Locate each line below that includes "those" and reproduce it.
____ Source material
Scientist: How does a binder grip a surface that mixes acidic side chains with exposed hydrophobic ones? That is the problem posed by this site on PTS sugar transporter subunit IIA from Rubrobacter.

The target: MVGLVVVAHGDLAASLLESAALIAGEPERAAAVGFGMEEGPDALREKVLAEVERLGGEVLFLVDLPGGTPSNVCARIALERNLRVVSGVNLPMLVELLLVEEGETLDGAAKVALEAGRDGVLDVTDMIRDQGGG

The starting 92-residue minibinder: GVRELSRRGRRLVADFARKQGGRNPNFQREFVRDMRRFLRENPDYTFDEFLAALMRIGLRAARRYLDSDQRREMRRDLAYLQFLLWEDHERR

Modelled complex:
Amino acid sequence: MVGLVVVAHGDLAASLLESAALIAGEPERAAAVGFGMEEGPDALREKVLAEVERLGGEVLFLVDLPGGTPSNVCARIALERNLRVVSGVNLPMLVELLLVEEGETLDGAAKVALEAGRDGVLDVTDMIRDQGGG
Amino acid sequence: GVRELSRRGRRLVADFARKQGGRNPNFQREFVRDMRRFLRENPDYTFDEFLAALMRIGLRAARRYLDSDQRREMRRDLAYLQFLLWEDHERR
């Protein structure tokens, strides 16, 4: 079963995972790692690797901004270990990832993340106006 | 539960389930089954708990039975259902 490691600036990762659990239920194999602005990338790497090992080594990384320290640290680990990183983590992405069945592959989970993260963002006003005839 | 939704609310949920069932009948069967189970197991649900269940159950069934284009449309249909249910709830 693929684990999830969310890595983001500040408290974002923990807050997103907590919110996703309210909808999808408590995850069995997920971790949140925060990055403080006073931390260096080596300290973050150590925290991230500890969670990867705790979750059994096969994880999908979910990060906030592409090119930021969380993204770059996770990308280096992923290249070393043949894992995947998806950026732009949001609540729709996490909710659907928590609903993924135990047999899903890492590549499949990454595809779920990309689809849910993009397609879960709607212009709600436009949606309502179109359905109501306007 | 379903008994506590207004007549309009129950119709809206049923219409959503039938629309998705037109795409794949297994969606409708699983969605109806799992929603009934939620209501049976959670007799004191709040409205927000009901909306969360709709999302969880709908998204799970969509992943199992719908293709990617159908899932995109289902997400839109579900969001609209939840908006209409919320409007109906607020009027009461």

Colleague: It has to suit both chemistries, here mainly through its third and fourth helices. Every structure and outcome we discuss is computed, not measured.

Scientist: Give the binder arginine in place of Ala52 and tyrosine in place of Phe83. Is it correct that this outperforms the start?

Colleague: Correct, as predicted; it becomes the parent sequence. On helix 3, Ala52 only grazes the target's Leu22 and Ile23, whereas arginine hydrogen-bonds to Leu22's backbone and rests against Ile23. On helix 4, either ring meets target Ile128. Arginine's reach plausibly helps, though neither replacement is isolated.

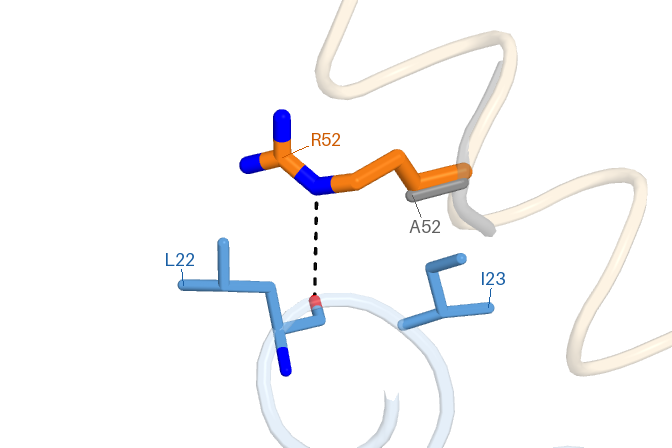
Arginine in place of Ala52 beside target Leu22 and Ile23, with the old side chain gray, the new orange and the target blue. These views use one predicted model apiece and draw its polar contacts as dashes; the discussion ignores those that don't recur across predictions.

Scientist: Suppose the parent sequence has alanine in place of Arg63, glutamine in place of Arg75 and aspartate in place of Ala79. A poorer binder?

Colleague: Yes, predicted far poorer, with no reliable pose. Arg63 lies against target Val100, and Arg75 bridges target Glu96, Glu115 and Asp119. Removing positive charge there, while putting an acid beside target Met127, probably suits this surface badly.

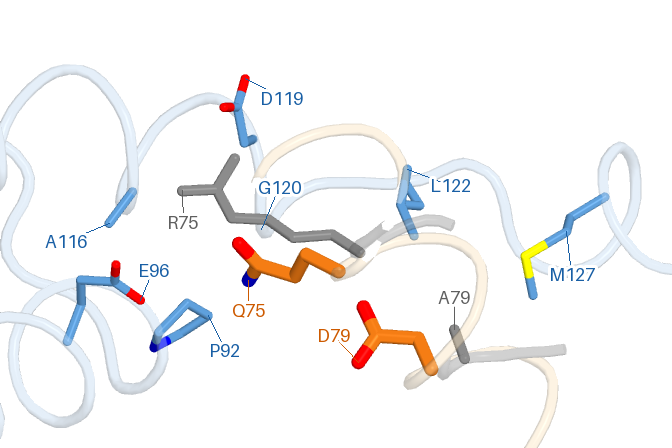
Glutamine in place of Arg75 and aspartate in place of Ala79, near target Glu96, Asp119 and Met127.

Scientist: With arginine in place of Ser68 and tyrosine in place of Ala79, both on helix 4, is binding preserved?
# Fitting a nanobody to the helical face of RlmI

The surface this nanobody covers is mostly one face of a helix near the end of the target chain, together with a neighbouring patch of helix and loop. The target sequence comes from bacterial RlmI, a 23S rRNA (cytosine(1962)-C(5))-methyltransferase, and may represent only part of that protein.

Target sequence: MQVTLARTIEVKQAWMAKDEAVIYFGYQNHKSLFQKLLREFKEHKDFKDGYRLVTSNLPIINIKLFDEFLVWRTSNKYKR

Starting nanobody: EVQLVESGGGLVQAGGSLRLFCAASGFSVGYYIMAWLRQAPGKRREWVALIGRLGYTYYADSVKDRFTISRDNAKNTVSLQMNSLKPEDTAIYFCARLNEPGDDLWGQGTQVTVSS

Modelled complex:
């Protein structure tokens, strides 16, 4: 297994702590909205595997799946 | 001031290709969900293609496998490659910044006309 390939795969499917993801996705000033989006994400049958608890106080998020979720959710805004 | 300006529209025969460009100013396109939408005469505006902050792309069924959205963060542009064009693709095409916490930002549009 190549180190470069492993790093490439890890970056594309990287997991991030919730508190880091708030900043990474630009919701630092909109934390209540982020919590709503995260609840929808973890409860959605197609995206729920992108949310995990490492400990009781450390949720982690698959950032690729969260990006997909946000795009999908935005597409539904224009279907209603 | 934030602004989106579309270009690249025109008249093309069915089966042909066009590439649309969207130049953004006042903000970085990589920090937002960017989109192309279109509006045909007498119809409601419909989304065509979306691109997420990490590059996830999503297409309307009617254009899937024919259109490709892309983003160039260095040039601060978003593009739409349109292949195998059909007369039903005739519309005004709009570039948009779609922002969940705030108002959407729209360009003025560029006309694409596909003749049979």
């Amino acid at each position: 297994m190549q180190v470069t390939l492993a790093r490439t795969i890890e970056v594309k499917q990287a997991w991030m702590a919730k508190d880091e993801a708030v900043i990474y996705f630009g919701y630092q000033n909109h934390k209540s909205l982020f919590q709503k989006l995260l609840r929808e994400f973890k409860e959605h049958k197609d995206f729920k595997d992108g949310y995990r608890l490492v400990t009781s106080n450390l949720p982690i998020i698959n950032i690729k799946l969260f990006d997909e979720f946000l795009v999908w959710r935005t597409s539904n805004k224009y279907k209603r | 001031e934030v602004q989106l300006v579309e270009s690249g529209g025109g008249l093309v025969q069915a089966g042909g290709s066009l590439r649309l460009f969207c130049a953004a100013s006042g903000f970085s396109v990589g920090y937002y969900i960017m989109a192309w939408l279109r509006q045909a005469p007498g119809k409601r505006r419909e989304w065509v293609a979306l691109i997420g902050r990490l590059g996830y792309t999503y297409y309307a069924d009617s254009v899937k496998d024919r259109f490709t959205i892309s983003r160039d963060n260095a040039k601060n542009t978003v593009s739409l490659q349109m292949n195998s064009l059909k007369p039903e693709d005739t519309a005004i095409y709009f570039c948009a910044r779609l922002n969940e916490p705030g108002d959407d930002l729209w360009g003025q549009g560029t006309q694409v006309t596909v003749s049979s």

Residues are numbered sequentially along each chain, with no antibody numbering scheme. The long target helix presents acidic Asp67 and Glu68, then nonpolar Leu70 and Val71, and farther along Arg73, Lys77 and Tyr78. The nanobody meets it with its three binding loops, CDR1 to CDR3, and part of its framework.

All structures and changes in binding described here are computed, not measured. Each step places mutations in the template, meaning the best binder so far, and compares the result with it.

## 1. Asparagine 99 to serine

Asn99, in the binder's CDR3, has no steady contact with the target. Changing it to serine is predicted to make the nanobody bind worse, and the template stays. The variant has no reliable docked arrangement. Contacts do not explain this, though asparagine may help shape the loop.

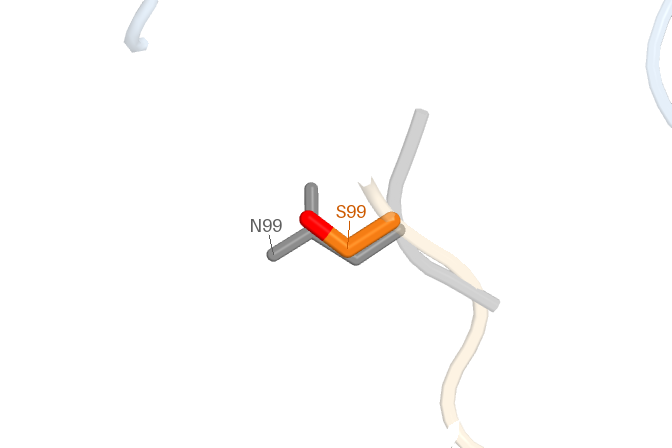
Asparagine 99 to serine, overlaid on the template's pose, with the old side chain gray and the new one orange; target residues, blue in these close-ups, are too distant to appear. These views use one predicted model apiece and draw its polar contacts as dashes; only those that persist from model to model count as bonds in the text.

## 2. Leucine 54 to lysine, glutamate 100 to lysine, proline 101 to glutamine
________
- **Your response**:
Arginine in place of Ala52 beside target Leu22 and Ile23, with the old side chain gray, the new orange and the target blue. These views use one predicted model apiece and draw its polar contacts as dashes; the discussion ignores those that don't recur across predictions.
Asparagine 99 to serine, overlaid on the template's pose, with the old side chain gray and the new one orange; target residues, blue in these close-ups, are too distant to appear. These views use one predicted model apiece and draw its polar contacts as dashes; only those that persist from model to model count as bonds in the text.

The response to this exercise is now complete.